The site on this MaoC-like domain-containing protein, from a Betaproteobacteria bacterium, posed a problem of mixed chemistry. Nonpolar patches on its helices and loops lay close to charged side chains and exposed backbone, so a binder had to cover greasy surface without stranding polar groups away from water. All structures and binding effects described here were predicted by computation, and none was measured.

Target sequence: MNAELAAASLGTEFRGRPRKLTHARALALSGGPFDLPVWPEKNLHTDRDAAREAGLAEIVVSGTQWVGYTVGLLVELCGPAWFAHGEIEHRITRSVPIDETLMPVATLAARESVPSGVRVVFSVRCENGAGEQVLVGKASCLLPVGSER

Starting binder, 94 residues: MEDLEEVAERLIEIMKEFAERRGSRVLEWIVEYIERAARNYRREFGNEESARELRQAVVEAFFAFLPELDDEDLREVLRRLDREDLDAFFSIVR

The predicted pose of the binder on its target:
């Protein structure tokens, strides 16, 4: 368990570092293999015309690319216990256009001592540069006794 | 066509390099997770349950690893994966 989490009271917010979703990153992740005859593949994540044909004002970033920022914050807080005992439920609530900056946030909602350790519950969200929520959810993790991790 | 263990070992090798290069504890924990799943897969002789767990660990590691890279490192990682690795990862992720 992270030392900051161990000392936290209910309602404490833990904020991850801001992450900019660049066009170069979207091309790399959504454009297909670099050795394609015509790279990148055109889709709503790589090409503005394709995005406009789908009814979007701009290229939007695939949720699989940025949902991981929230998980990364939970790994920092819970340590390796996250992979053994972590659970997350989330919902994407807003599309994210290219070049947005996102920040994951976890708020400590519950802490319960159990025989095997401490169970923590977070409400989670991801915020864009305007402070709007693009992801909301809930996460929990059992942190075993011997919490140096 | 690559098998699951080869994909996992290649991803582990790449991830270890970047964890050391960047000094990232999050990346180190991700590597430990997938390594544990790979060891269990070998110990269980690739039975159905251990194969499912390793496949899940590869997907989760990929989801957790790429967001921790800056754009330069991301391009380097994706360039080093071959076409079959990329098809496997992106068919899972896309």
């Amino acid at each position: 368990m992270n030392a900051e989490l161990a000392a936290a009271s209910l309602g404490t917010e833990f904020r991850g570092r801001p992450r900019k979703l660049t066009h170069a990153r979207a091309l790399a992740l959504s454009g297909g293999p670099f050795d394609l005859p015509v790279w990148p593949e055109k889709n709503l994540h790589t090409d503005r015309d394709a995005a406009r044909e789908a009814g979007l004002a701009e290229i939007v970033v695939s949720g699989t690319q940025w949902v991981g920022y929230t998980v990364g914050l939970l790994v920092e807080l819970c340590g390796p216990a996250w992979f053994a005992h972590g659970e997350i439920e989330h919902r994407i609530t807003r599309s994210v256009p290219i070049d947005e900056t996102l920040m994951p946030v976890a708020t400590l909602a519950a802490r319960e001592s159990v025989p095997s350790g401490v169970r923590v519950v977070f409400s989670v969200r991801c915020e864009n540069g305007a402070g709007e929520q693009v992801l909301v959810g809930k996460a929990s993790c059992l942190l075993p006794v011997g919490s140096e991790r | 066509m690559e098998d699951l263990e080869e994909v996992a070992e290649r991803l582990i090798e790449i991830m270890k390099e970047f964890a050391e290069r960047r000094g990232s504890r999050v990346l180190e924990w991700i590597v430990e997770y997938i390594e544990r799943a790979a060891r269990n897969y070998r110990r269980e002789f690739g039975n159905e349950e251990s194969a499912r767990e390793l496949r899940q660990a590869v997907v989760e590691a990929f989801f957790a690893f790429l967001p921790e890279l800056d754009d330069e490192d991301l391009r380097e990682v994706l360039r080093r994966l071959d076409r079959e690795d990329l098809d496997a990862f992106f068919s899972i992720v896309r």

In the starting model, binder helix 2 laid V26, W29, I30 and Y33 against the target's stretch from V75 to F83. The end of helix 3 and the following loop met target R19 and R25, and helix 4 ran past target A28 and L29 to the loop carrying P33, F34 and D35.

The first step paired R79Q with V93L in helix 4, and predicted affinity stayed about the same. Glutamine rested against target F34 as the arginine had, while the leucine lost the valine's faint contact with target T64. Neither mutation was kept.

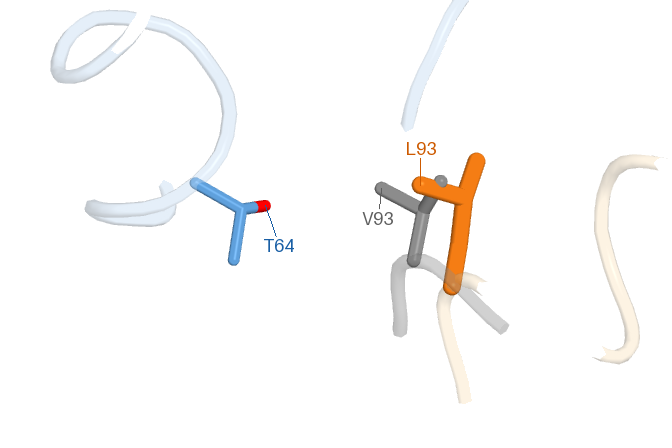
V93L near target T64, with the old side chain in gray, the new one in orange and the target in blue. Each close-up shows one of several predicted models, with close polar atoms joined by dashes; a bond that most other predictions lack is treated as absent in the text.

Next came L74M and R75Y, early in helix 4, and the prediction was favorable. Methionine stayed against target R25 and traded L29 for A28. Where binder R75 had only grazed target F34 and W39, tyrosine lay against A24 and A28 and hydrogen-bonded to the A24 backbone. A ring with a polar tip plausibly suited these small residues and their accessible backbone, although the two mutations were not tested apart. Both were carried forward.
++++++++++
» TASK TO COMPLETE
Could you write out all the records exactly, without the pictures?

» THE COMPLETED TASK
The site on this MaoC-like domain-containing protein, from a Betaproteobacteria bacterium, posed a problem of mixed chemistry. Nonpolar patches on its helices and loops lay close to charged side chains and exposed backbone, so a binder had to cover greasy surface without stranding polar groups away from water. All structures and binding effects described here were predicted by computation, and none was measured.

Target sequence: MNAELAAASLGTEFRGRPRKLTHARALALSGGPFDLPVWPEKNLHTDRDAAREAGLAEIVVSGTQWVGYTVGLLVELCGPAWFAHGEIEHRITRSVPIDETLMPVATLAARESVPSGVRVVFSVRCENGAGEQVLVGKASCLLPVGSER

Starting binder, 94 residues: MEDLEEVAERLIEIMKEFAERRGSRVLEWIVEYIERAARNYRREFGNEESARELRQAVVEAFFAFLPELDDEDLREVLRRLDREDLDAFFSIVR

The predicted pose of the binder on its target:
């Protein structure tokens, strides 16, 4: 368990570092293999015309690319216990256009001592540069006794 | 066509390099997770349950690893994966 989490009271917010979703990153992740005859593949994540044909004002970033920022914050807080005992439920609530900056946030909602350790519950969200929520959810993790991790 | 263990070992090798290069504890924990799943897969002789767990660990590691890279490192990682690795990862992720 992270030392900051161990000392936290209910309602404490833990904020991850801001992450900019660049066009170069979207091309790399959504454009297909670099050795394609015509790279990148055109889709709503790589090409503005394709995005406009789908009814979007701009290229939007695939949720699989940025949902991981929230998980990364939970790994920092819970340590390796996250992979053994972590659970997350989330919902994407807003599309994210290219070049947005996102920040994951976890708020400590519950802490319960159990025989095997401490169970923590977070409400989670991801915020864009305007402070709007693009992801909301809930996460929990059992942190075993011997919490140096 | 690559098998699951080869994909996992290649991803582990790449991830270890970047964890050391960047000094990232999050990346180190991700590597430990997938390594544990790979060891269990070998110990269980690739039975159905251990194969499912390793496949899940590869997907989760990929989801957790790429967001921790800056754009330069991301391009380097994706360039080093071959076409079959990329098809496997992106068919899972896309």
């Amino acid at each position: 368990m992270n030392a900051e989490l161990a000392a936290a009271s209910l309602g404490t917010e833990f904020r991850g570092r801001p992450r900019k979703l660049t066009h170069a990153r979207a091309l790399a992740l959504s454009g297909g293999p670099f050795d394609l005859p015509v790279w990148p593949e055109k889709n709503l994540h790589t090409d503005r015309d394709a995005a406009r044909e789908a009814g979007l004002a701009e290229i939007v970033v695939s949720g699989t690319q940025w949902v991981g920022y929230t998980v990364g914050l939970l790994v920092e807080l819970c340590g390796p216990a996250w992979f053994a005992h972590g659970e997350i439920e989330h919902r994407i609530t807003r599309s994210v256009p290219i070049d947005e900056t996102l920040m994951p946030v976890a708020t400590l909602a519950a802490r319960e001592s159990v025989p095997s350790g401490v169970r923590v519950v977070f409400s989670v969200r991801c915020e864009n540069g305007a402070g709007e929520q693009v992801l909301v959810g809930k996460a929990s993790c059992l942190l075993p006794v011997g919490s140096e991790r | 066509m690559e098998d699951l263990e080869e994909v996992a070992e290649r991803l582990i090798e790449i991830m270890k390099e970047f964890a050391e290069r960047r000094g990232s504890r999050v990346l180190e924990w991700i590597v430990e997770y997938i390594e544990r799943a790979a060891r269990n897969y070998r110990r269980e002789f690739g039975n159905e349950e251990s194969a499912r767990e390793l496949r899940q660990a590869v997907v989760e590691a990929f989801f957790a690893f790429l967001p921790e890279l800056d754009d330069e490192d991301l391009r380097e990682v994706l360039r080093r994966l071959d076409r079959e690795d990329l098809d496997a990862f992106f068919s899972i992720v896309r």

In the starting model, binder helix 2 laid V26, W29, I30 and Y33 against the target's stretch from V75 to F83. The end of helix 3 and the following loop met target R19 and R25, and helix 4 ran past target A28 and L29 to the loop carrying P33, F34 and D35.

The first step paired R79Q with V93L in helix 4, and predicted affinity stayed about the same. Glutamine rested against target F34 as the arginine had, while the leucine lost the valine's faint contact with target T64. Neither mutation was kept.

V93L near target T64, with the old side chain in gray, the new one in orange and the target in blue. Each close-up shows one of several predicted models, with close polar atoms joined by dashes; a bond that most other predictions lack is treated as absent in the text.

Next came L74M and R75Y, early in helix 4, and the prediction was favorable. Methionine stayed against target R25 and traded L29 for A28. Where binder R75 had only grazed target F34 and W39, tyrosine lay against A24 and A28 and hydrogen-bonded to the A24 backbone. A ring with a polar tip plausibly suited these small residues and their accessible backbone, although the two mutations were not tested apart. Both were carried forward.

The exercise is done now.